La scène se passe le 5 novembre 2004 dans le grand hôtel Hilton de Washington. Là même où Ronald Reagan fut victime d’un attentat au tout début de son premier mandat. Là donc,
trois jours seulement après la réélection désespérante de George W. Bush, que le reste du monde a du mal à digérer, se célébrait le cinquantième dîner annuel d’Africare, une ONG qui pratique le « charity-business » dans la plus pure tradition américaine, c’est-à-dire sans complexe.
Cette soirée était dédiée à l’évêque John T. Walker, un des premiers administrateurs
d’Africare, auquel l’organisation rendait un hommage à titre posthume. Avait pris place dans la grande salle des banquets un parterre impressionnant d’hommes politiques,
principalement d’origine noire américaine. On notait également la présence du corps diplomatique africain et de tout ce que le village africain-américain compte de personnages plus ou moins importants. L’invité surprise n’était autre que Colin Powell, le secrétaire d’État que l’on dit sur le départ, car en délicatesse avec les faucons de la Maison Blanche. Du coup il ravit, par sa seule présence, la vedette à l’autre invité d’honneur de la soirée, le PDG de Chevron Texaco, sir David J.O. Reilly.

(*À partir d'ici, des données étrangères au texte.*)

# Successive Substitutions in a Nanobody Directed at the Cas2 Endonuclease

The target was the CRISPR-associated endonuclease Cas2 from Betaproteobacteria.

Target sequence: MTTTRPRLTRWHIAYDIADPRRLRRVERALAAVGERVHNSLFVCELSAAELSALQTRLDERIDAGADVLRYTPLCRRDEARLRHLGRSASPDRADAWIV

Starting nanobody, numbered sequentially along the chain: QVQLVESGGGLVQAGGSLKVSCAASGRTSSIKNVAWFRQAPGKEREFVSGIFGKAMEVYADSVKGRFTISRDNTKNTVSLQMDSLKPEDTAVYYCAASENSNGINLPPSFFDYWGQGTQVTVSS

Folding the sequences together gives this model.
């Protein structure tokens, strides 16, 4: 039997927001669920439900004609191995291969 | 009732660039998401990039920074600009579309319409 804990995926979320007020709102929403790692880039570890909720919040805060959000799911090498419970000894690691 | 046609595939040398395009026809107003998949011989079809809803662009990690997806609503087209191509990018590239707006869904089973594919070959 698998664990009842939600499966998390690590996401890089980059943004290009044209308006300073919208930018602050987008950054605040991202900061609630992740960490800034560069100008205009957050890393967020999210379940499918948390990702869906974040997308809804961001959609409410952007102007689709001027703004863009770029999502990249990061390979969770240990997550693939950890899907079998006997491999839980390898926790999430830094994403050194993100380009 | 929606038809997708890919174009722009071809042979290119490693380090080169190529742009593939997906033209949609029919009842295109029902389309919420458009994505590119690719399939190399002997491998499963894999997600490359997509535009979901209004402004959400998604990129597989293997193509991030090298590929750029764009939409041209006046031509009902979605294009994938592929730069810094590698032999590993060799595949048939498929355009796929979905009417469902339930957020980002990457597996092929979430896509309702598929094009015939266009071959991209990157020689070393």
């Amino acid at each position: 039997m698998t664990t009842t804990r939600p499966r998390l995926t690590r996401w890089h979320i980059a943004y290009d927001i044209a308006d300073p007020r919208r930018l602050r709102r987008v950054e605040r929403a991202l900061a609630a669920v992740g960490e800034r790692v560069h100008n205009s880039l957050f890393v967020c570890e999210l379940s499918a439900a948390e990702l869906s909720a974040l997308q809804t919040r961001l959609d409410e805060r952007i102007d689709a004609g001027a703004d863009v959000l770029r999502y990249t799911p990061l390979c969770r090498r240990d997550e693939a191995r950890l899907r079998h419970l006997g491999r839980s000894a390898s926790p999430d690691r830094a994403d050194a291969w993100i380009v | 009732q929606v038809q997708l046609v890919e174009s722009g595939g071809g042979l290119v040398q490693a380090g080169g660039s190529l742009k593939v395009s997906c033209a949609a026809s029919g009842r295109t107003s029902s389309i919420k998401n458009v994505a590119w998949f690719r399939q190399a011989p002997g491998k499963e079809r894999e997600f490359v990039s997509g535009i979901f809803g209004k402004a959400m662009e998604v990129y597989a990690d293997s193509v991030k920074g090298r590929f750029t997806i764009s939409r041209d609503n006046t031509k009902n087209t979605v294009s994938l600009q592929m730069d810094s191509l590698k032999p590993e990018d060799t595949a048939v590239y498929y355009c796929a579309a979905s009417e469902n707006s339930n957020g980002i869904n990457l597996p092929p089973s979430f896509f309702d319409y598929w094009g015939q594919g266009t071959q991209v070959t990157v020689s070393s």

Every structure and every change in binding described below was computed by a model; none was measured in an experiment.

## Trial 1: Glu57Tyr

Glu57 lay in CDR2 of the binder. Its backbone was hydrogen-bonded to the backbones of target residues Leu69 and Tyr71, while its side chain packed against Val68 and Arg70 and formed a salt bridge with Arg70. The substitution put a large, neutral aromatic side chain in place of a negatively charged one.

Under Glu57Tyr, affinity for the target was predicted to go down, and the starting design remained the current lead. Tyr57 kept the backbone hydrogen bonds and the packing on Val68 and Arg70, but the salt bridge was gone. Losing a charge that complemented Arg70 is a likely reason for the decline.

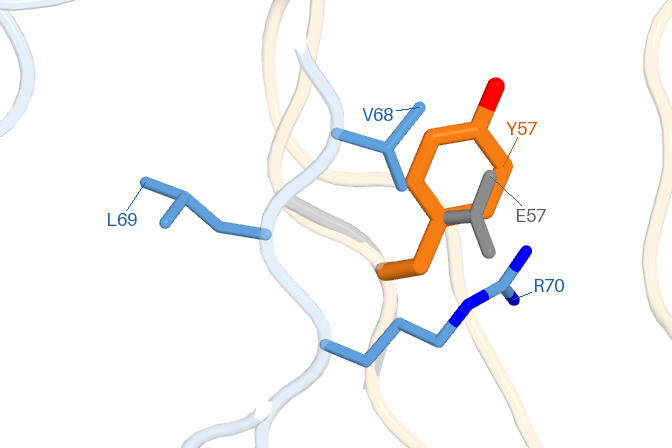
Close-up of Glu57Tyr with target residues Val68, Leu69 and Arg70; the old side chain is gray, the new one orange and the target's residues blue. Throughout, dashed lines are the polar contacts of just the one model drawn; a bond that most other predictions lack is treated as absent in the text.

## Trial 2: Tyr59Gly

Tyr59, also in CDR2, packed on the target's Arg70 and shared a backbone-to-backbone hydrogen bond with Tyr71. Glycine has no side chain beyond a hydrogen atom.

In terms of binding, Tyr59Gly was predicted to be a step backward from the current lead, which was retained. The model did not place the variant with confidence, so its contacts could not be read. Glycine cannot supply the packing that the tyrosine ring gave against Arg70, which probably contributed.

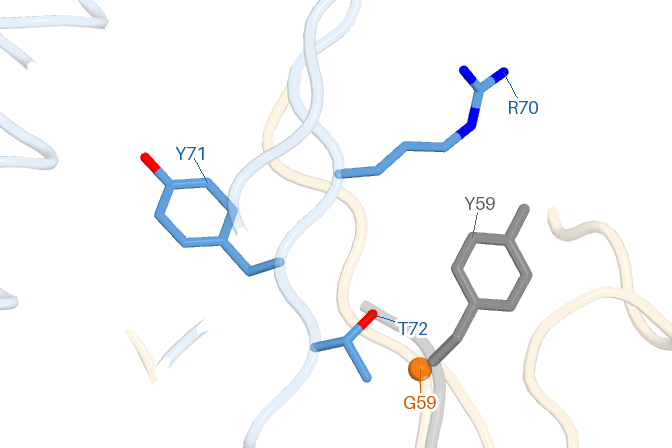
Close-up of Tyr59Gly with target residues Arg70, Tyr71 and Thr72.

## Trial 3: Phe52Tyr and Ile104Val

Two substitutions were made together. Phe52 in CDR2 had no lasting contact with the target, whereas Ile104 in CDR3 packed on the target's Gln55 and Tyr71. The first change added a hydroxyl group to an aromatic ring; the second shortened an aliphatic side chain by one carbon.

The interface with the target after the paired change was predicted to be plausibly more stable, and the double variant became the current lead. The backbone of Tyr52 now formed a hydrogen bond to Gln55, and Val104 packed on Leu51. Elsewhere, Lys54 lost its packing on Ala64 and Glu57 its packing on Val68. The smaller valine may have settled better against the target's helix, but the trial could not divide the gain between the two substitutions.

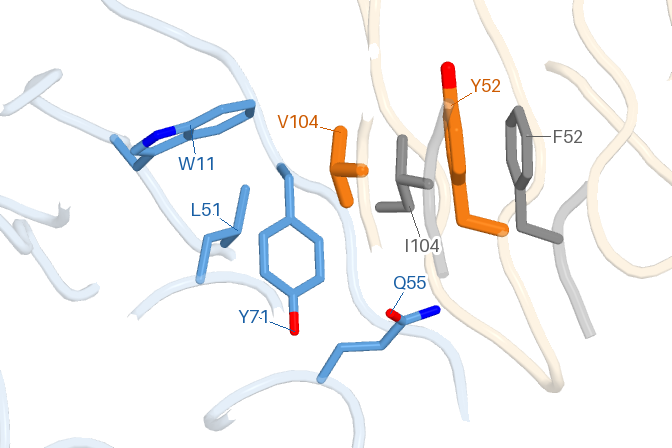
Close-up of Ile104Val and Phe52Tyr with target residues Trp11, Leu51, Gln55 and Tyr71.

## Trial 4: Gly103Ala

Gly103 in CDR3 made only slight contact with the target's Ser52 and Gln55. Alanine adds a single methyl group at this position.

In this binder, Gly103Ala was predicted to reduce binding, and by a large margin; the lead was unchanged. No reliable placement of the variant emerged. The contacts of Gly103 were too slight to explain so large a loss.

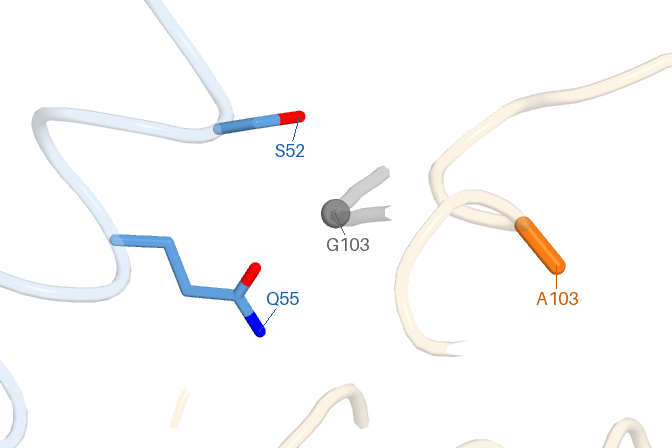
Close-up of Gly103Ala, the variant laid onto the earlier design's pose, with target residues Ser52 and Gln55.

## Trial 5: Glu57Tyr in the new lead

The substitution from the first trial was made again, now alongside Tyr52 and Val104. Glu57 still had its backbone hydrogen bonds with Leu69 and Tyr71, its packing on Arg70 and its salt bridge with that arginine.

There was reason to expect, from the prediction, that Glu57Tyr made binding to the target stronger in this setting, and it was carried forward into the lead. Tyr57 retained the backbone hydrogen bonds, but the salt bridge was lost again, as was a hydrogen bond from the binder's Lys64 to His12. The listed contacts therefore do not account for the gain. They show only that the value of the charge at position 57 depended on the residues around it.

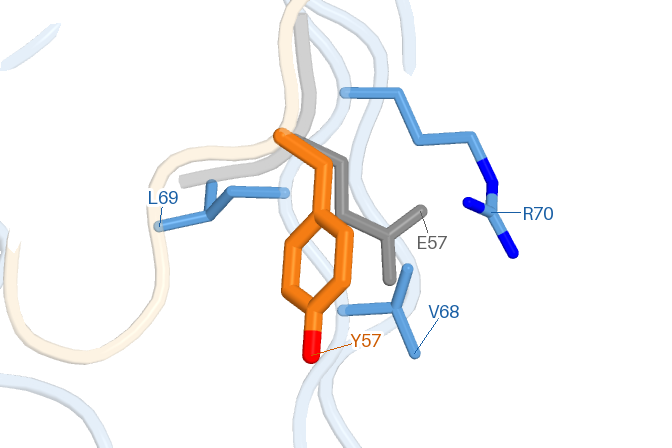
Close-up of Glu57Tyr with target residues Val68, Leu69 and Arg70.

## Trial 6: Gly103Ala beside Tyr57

Après les allocutions d’usage, Colin Powell prit la parole. L’homme, autant admiré pour sa stature d’homme d’État que décrié, notamment au sein de la communauté noire américaine,
pour sa réticence à s’engager pleinement pour une cause militante, a assurément de la présence. Dans son style propre tout empreint de sobriété, il se lança dans un hommage
vibrant au père Walker pour son action qui, dit-il, fait de lui un « authentique Américain ». Il se hasarda ensuite à expliquer son propos en arguant que les Américains se sont depuis toujours passionnés pour les grandes causes. Et dans une allusion à peine voilée aux récentes élections, il fit remarquer que, quelles que soient les discussions plus ou moins vives qui animent périodiquement la vie politique et sociale du pays, après
l’heure du choix et dans les grands moments, les Américains savent se retrouver autour des grands idéaux qui présidèrent jadis à la constitution de la nation. Ajoutant que, parfois, nous autres étrangers, avons du mal à comprendre le fonctionnement particulier
de ce pays et l’état d’esprit tout aussi particulier de ses habitants. Que toutes ces palabres et discussions précédant le moment du choix ont un nom: démocratie.

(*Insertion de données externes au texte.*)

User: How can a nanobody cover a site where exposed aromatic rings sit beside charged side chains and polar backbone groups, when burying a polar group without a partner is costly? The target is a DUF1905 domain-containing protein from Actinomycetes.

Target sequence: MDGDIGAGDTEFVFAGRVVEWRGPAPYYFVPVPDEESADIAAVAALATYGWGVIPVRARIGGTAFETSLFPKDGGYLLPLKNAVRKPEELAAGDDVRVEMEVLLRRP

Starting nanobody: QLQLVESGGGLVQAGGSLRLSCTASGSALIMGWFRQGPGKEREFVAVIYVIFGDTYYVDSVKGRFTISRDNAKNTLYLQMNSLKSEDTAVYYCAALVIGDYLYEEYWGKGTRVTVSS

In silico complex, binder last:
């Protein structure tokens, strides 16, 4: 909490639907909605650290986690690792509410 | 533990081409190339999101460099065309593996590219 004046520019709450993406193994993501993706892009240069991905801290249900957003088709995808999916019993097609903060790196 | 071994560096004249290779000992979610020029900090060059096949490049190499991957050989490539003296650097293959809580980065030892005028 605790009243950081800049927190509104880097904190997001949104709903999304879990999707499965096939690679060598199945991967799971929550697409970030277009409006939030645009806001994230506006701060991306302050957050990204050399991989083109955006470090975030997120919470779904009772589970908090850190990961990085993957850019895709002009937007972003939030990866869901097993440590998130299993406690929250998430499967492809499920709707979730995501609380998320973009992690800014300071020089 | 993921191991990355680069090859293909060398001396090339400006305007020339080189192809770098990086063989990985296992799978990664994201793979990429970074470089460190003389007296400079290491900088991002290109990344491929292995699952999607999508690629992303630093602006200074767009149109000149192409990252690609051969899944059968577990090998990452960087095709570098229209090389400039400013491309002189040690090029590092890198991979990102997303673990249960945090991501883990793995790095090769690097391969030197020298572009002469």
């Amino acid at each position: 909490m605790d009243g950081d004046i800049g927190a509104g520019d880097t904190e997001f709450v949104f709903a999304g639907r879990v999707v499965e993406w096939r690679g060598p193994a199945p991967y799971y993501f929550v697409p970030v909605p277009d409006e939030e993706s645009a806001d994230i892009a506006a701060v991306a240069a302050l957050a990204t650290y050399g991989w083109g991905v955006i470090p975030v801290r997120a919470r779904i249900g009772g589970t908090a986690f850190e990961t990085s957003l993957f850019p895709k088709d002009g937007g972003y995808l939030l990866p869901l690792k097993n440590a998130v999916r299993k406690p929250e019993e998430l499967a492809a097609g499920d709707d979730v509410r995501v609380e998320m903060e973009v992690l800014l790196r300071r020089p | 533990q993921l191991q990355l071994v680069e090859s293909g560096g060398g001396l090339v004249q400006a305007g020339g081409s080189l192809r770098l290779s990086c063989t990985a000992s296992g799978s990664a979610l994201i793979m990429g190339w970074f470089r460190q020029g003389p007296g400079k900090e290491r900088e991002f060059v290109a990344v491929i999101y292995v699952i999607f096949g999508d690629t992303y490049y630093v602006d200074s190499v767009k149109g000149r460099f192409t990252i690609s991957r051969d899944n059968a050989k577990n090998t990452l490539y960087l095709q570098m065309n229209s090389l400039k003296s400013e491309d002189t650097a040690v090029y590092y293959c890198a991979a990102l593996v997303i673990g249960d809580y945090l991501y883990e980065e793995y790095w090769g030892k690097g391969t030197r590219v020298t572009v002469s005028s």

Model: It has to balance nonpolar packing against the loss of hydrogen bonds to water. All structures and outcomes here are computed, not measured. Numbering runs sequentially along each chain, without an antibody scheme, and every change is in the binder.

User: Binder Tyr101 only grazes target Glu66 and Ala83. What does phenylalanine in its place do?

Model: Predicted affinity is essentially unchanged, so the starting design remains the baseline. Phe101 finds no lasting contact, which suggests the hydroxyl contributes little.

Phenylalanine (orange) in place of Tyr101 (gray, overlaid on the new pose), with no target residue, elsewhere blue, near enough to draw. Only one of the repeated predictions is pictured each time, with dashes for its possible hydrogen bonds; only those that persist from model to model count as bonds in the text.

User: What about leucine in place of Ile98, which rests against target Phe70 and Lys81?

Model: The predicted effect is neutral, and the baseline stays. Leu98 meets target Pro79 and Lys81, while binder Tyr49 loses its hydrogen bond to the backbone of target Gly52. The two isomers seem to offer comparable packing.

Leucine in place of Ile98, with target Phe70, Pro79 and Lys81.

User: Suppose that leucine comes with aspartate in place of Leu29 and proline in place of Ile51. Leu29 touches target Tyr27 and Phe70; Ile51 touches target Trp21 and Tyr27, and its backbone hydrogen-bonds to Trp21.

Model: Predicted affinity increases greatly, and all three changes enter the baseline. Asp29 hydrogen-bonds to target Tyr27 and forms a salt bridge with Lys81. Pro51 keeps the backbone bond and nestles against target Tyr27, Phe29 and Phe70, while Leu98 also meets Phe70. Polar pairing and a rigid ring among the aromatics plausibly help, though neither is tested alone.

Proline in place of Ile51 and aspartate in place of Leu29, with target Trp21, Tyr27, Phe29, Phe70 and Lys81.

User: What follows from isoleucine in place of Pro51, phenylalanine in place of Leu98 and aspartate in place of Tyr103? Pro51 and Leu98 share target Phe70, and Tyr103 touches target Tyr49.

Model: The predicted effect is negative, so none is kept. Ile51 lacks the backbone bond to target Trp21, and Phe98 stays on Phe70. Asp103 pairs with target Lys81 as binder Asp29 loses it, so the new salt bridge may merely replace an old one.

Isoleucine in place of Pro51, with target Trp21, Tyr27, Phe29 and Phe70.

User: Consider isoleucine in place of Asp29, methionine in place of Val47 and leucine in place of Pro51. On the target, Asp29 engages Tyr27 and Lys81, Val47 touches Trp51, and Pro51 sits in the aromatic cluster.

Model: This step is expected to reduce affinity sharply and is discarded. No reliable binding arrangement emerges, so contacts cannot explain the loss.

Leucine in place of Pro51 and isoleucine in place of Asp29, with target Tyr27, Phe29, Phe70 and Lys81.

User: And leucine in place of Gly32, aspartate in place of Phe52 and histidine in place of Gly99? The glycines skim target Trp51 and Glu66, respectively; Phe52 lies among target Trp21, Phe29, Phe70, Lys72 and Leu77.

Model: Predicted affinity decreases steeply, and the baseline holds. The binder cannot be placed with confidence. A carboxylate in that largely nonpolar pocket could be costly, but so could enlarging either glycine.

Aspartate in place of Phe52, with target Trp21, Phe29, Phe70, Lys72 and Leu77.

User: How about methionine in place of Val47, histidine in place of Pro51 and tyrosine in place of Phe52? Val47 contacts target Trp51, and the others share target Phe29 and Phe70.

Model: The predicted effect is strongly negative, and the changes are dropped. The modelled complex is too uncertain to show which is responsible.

On sentit un malaise dans la salle quand Powell asséna: « L’Amérique ne cherche nullement à imposer ce modèle la démocratie donc aux autres nations. » Il fallait comprendre que l’Amérique, portée par sa générosité légendaire, cherche tout simplement à aider les nations pauvres du monde à atteindre un idéal de bonheur et de paix pour ses populations.
À ce moment-là, on entendit de façon très claire des marmonnements dans la salle, accompagnés de ricanements à peine contenus.
En politique chevronné, M. Powell continua son allocution comme si de rien n’était, entreprenant d’agrémenter ses propos de plaisanteries destinées à faire baisser la tension.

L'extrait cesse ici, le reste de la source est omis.